[TASK] Wherever the word "ring" turns up in a line of the entries, copy that line.

[RECORDS PROVIDED]
-------

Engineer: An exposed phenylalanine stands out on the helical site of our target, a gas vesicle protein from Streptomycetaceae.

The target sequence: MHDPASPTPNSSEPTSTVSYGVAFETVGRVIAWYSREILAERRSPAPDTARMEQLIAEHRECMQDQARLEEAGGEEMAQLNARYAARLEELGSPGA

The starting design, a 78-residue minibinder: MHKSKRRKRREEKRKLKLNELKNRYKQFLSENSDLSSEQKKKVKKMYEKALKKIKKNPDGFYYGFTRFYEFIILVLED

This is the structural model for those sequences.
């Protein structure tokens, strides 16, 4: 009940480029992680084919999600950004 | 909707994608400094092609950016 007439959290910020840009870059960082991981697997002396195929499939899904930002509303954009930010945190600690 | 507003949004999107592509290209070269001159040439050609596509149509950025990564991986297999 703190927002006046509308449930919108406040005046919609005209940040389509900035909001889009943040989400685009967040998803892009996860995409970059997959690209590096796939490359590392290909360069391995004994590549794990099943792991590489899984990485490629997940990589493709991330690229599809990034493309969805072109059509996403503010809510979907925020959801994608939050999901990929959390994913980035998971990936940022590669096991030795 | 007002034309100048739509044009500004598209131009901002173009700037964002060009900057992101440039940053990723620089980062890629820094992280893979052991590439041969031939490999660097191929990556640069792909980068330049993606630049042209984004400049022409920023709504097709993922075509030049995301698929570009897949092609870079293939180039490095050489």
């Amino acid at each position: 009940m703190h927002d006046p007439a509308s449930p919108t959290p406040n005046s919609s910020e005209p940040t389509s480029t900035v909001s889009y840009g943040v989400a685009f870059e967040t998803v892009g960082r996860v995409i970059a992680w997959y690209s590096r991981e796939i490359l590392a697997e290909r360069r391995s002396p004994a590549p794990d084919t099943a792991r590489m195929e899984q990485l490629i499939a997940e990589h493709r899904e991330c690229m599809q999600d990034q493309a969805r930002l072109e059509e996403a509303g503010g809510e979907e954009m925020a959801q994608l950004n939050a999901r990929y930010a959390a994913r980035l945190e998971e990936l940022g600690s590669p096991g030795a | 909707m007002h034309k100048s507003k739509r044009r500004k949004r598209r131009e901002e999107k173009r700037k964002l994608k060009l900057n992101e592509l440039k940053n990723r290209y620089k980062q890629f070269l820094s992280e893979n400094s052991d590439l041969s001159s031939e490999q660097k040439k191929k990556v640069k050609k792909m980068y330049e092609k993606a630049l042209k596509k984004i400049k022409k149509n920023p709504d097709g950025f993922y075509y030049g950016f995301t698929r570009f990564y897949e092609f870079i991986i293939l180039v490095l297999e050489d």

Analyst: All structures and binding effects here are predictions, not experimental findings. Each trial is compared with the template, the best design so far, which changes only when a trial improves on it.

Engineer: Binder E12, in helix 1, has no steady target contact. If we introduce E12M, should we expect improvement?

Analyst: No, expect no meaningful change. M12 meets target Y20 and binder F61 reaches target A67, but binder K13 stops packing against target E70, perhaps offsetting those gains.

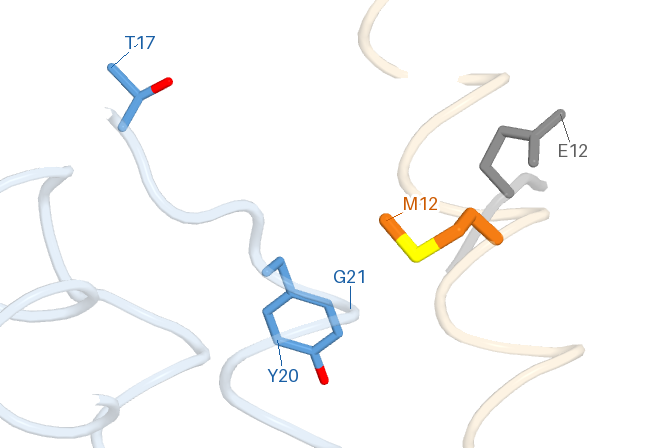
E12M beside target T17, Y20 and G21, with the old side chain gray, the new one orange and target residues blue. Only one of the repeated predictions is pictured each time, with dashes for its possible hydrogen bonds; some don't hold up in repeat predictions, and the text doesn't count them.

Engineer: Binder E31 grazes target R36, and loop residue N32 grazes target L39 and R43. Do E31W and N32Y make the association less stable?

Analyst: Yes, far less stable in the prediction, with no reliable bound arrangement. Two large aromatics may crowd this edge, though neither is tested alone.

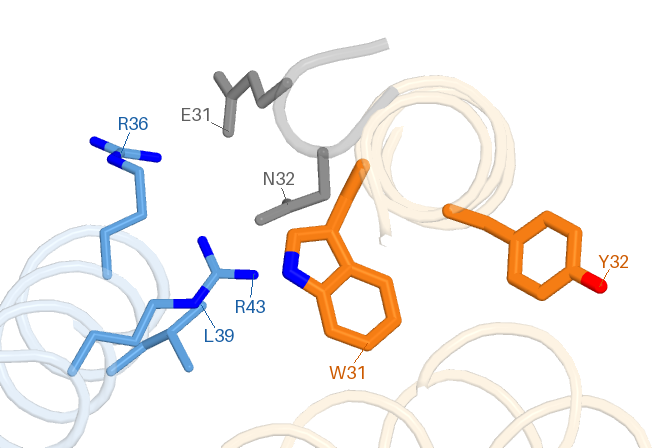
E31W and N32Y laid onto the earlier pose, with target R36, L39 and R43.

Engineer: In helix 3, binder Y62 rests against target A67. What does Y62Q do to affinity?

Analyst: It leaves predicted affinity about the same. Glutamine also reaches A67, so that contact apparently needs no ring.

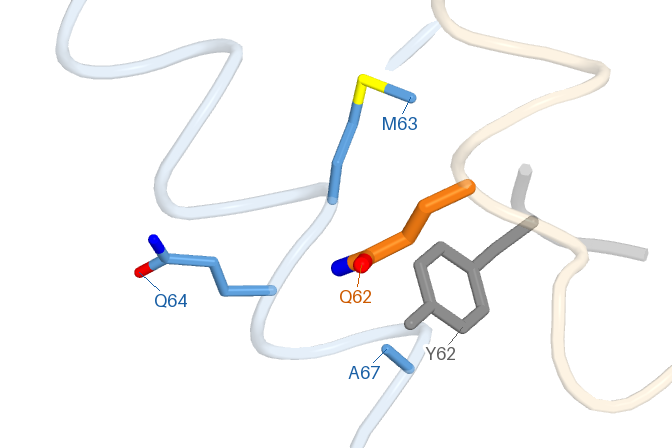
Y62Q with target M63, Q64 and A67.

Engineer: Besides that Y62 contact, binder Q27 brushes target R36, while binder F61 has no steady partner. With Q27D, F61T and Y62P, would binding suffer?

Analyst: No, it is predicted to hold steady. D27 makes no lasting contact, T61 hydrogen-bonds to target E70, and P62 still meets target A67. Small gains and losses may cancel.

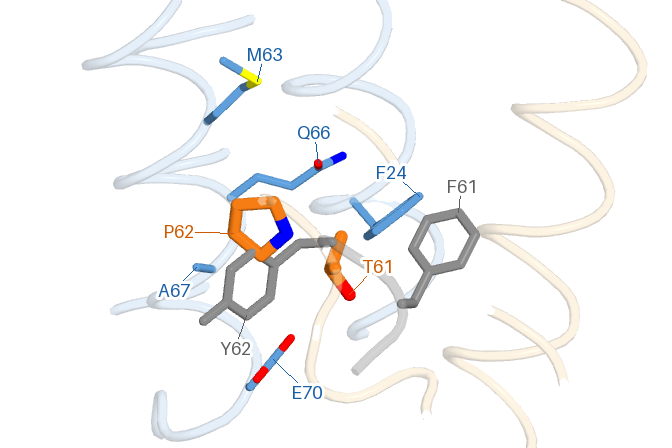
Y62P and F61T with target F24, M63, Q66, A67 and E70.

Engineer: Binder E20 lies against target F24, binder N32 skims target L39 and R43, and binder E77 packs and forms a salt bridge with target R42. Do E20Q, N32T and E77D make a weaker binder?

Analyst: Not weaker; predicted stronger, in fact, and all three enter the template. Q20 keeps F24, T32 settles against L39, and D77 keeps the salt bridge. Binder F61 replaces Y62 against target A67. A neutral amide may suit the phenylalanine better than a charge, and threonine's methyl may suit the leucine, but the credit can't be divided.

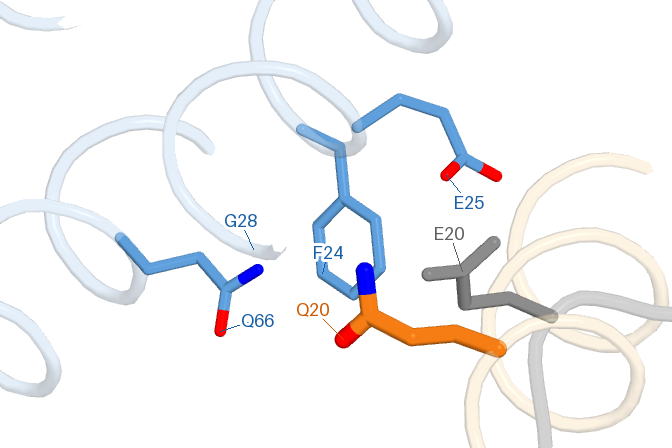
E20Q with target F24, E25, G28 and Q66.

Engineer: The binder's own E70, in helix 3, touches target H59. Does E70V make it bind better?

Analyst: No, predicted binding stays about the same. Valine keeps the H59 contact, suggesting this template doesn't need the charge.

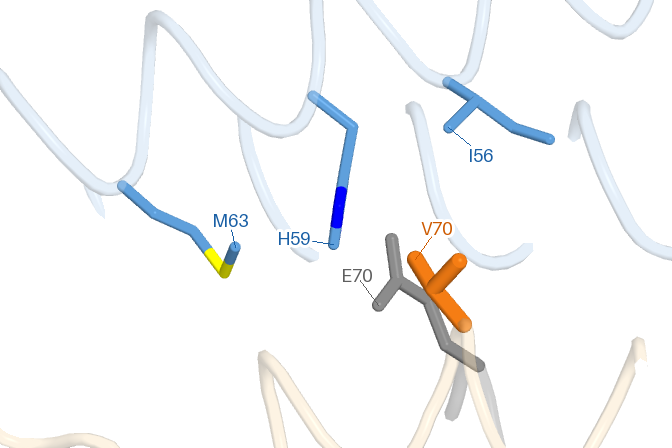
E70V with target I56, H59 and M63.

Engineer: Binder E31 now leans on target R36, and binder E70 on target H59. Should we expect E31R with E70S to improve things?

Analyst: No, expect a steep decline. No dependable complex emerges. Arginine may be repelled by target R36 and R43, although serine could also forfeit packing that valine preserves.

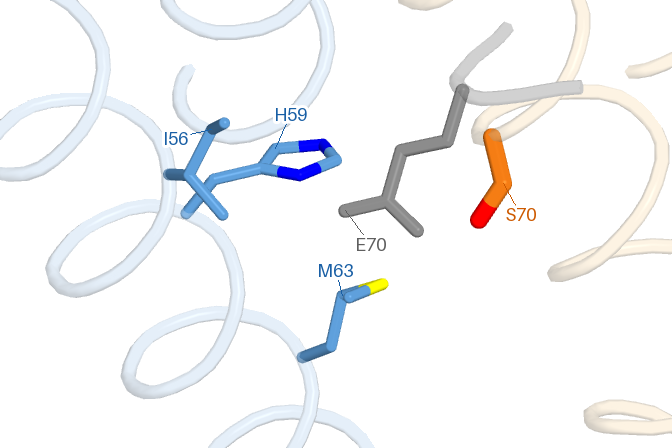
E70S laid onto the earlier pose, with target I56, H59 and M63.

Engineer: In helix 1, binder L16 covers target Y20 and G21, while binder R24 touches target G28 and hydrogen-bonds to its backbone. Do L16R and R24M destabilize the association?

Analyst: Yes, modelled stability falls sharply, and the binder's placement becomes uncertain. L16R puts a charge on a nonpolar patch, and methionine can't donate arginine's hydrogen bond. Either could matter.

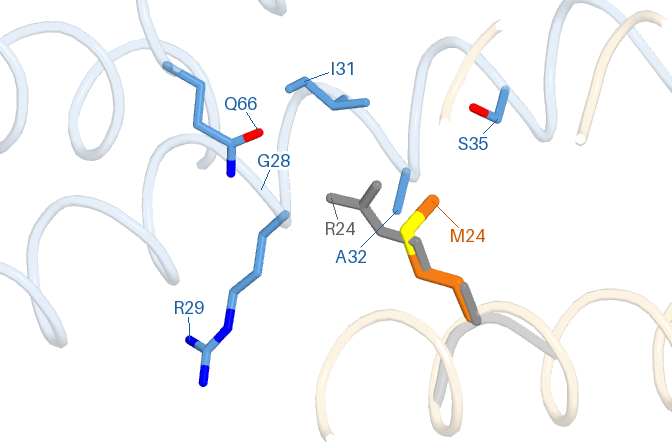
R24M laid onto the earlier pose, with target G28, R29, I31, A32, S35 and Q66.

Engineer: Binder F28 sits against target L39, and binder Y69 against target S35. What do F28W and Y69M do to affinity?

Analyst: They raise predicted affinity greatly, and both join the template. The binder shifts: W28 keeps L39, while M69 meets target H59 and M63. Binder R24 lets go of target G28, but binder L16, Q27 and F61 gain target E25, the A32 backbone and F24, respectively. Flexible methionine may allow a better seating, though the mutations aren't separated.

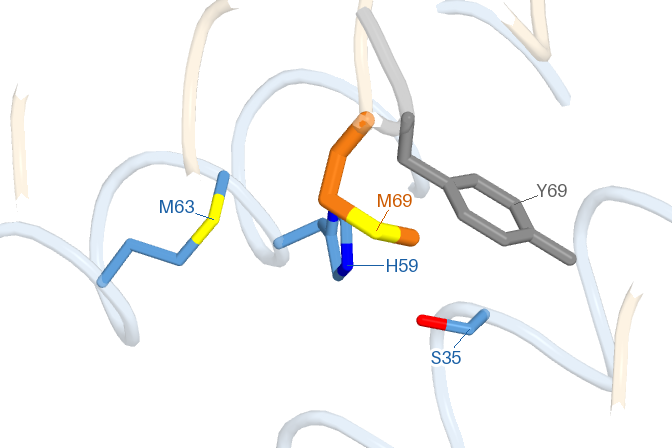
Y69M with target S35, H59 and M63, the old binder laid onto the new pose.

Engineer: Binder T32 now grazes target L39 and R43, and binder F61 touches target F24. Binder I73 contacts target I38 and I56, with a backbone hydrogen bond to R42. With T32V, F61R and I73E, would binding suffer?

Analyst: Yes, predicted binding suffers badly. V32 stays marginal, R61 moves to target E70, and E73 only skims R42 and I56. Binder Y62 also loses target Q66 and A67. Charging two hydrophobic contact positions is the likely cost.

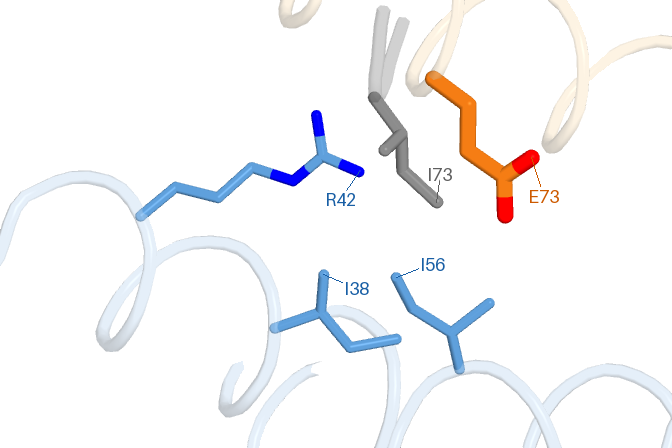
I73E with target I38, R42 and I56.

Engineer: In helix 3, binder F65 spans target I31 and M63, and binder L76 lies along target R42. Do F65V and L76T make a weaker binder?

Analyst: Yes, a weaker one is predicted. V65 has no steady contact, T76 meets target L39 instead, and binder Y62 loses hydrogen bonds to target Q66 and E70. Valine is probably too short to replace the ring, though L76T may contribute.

-------

[SOLUTION FOR THIS PROBLEM]
Analyst: It leaves predicted affinity about the same. Glutamine also reaches A67, so that contact apparently needs no ring.
Analyst: Yes, a weaker one is predicted. V65 has no steady contact, T76 meets target L39 instead, and binder Y62 loses hydrogen bonds to target Q66 and E70. Valine is probably too short to replace the ring, though L76T may contribute.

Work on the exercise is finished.